# [Exercise prompt]
Using the data below, copy each line that includes the word "Amino".

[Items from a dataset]
%%

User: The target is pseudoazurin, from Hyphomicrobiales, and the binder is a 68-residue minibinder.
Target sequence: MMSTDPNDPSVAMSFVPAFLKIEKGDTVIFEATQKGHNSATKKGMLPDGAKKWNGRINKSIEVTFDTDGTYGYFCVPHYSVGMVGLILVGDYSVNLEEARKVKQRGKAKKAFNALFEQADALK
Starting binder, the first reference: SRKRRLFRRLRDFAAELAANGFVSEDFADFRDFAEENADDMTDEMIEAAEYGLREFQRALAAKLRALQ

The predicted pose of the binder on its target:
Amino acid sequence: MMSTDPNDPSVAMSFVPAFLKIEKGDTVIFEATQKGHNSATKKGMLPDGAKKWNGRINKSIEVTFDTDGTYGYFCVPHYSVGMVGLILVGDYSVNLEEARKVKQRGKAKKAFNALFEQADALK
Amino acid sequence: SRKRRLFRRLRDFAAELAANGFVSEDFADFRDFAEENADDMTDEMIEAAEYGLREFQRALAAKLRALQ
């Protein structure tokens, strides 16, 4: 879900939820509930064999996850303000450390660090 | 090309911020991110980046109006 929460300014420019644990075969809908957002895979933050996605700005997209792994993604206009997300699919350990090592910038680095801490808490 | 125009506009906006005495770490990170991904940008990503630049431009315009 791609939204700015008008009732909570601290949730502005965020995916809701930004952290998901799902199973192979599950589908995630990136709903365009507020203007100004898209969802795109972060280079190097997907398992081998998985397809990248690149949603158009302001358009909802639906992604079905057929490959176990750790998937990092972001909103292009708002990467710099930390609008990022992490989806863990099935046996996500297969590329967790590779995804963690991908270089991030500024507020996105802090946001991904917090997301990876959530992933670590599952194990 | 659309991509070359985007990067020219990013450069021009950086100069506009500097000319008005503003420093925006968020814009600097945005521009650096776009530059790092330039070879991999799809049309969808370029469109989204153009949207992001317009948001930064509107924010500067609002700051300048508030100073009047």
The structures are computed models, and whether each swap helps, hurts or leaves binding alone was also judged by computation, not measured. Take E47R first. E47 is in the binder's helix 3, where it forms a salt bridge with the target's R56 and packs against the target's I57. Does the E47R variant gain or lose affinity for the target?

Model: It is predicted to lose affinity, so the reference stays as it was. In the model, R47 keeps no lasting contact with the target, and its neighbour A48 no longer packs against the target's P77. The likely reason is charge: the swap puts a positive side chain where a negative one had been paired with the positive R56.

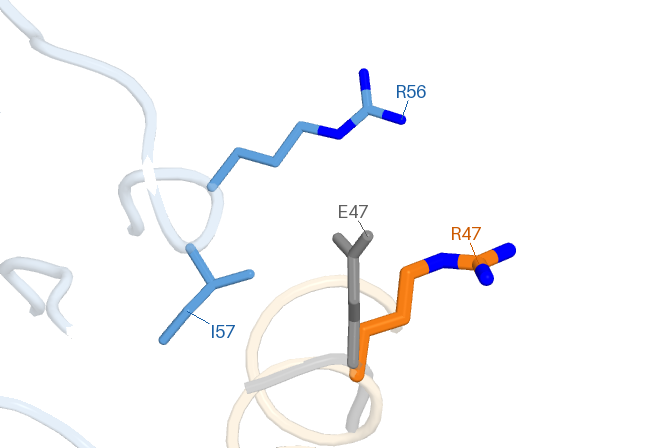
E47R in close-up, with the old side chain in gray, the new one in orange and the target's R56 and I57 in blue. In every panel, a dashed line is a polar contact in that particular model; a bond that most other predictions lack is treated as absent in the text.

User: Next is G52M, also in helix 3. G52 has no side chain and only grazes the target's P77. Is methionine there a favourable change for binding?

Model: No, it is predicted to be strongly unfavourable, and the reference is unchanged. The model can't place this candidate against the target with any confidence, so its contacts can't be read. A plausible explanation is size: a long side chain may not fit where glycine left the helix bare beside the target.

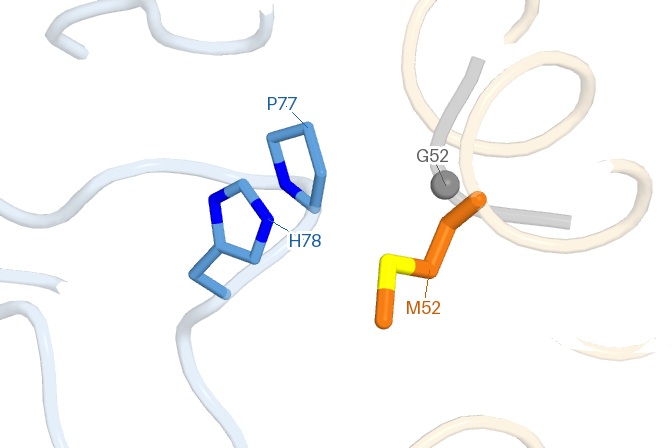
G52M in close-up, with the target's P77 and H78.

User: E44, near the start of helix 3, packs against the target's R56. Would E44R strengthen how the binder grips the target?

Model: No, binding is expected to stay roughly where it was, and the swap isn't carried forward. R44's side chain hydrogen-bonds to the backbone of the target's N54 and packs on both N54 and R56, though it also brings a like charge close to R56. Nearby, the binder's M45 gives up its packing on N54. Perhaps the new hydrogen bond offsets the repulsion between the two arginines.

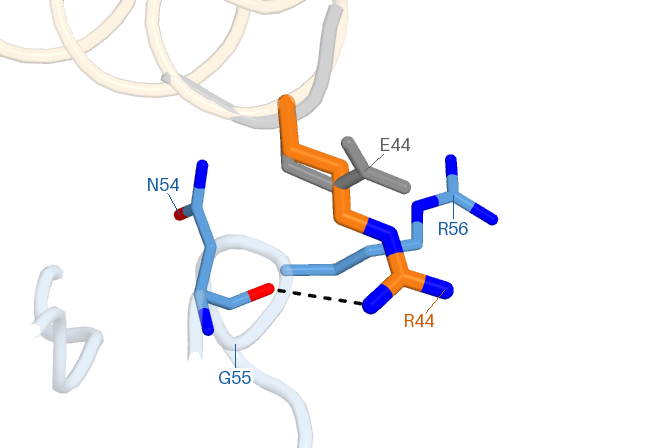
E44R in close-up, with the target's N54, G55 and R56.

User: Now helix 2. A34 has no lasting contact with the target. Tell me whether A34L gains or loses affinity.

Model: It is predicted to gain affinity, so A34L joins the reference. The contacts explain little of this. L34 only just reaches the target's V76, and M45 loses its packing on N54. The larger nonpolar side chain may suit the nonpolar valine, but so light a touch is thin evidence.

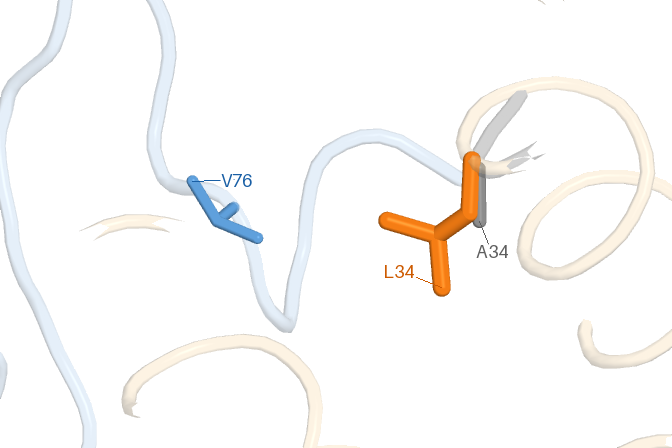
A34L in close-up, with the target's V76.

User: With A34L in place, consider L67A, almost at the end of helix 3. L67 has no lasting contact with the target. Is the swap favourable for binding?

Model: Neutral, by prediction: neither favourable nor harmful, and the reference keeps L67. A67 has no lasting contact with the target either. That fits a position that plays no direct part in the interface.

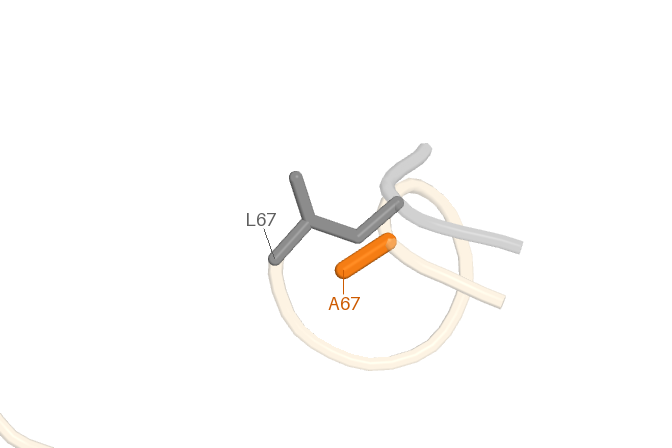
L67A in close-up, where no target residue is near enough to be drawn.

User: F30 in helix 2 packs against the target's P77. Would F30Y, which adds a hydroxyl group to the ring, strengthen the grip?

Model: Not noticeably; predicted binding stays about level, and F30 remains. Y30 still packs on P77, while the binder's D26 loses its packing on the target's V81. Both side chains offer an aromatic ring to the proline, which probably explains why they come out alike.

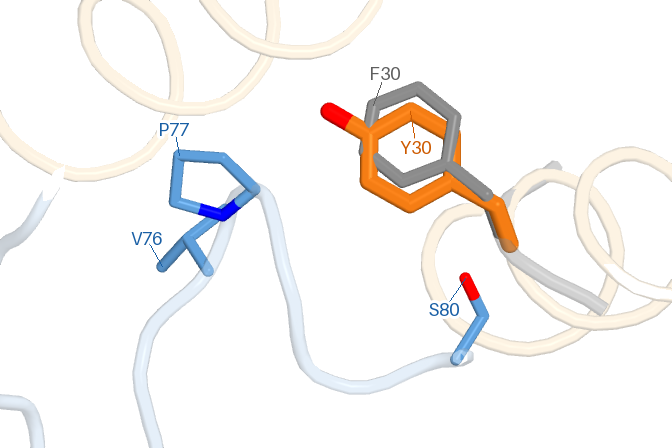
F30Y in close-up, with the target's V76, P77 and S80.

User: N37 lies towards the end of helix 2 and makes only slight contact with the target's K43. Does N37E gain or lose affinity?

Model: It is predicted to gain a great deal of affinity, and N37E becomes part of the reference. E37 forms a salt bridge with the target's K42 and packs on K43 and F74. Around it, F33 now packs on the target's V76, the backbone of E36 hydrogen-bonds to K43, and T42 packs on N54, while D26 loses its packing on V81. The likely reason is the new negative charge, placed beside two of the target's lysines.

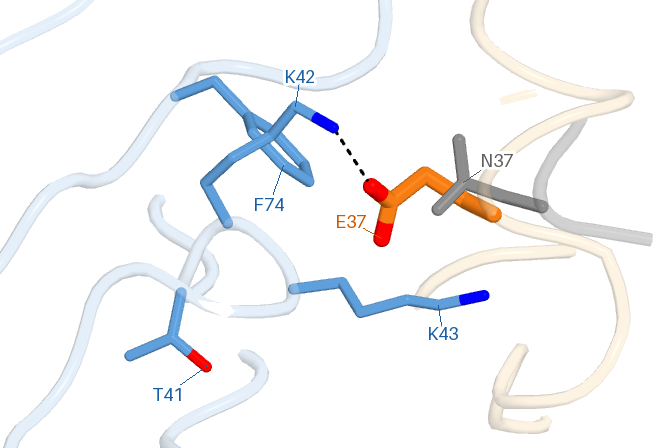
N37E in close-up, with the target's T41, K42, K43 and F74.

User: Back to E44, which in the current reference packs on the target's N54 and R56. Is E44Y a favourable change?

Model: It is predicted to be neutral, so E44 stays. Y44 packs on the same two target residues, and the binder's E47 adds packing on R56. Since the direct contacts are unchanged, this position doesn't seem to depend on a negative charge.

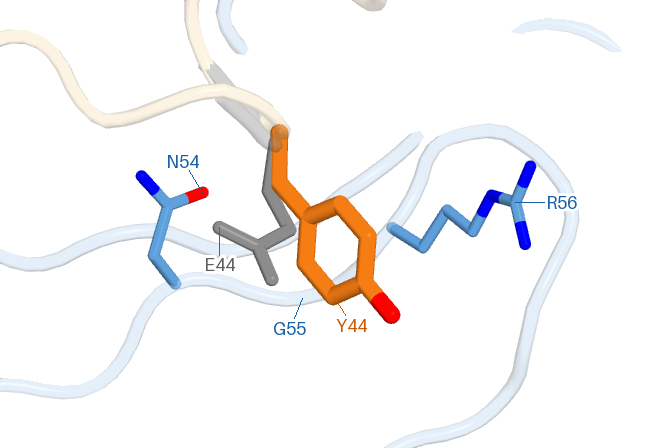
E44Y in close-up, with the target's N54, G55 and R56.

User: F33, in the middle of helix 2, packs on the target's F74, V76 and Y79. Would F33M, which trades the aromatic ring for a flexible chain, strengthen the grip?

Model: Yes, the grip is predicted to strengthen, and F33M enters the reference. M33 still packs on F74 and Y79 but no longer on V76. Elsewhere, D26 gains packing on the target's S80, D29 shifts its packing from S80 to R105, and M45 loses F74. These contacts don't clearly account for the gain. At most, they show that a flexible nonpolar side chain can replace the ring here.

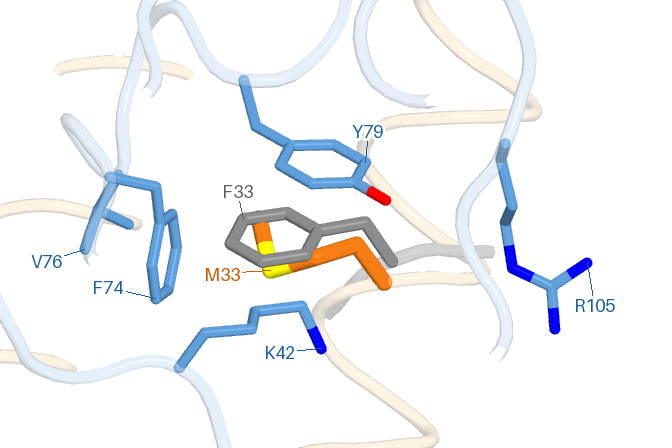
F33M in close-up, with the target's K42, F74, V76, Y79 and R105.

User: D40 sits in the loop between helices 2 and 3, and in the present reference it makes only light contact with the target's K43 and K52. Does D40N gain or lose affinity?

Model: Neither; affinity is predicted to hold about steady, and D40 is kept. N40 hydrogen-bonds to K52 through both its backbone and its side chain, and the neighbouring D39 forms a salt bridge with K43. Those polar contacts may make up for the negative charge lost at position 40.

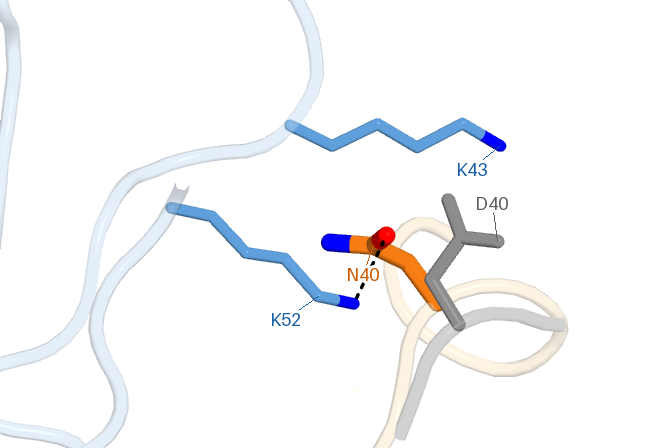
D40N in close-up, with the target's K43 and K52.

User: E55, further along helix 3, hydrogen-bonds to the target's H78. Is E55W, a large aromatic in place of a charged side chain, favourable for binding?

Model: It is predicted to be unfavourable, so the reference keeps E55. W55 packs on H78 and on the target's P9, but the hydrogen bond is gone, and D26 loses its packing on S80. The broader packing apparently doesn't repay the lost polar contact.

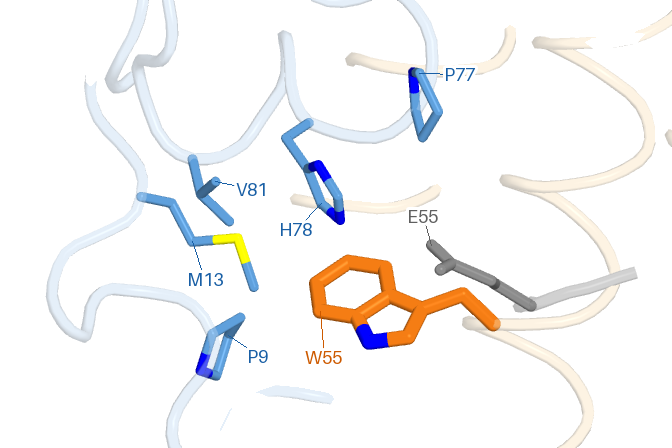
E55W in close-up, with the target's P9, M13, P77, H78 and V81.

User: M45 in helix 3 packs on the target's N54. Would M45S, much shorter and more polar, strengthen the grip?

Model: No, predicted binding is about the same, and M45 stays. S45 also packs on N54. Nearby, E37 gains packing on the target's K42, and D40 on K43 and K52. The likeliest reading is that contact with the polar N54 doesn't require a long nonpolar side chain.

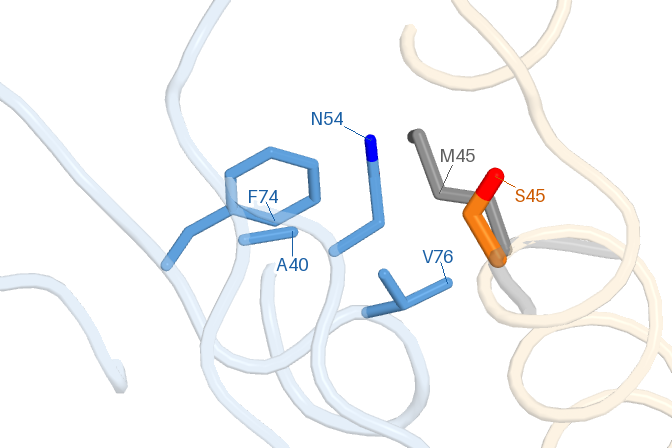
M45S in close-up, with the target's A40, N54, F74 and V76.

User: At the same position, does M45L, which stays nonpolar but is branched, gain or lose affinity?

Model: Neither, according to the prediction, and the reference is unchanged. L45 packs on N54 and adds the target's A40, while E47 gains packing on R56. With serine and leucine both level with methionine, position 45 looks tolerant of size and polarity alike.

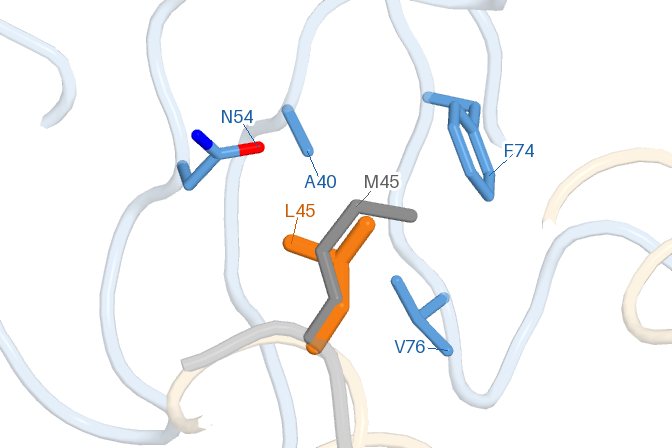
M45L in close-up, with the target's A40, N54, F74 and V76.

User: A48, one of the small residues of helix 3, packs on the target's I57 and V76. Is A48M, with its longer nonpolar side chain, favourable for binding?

%%

# [Result for this task]
Amino acid sequence: MMSTDPNDPSVAMSFVPAFLKIEKGDTVIFEATQKGHNSATKKGMLPDGAKKWNGRINKSIEVTFDTDGTYGYFCVPHYSVGMVGLILVGDYSVNLEEARKVKQRGKAKKAFNALFEQADALK
Amino acid sequence: SRKRRLFRRLRDFAAELAANGFVSEDFADFRDFAEENADDMTDEMIEAAEYGLREFQRALAAKLRALQ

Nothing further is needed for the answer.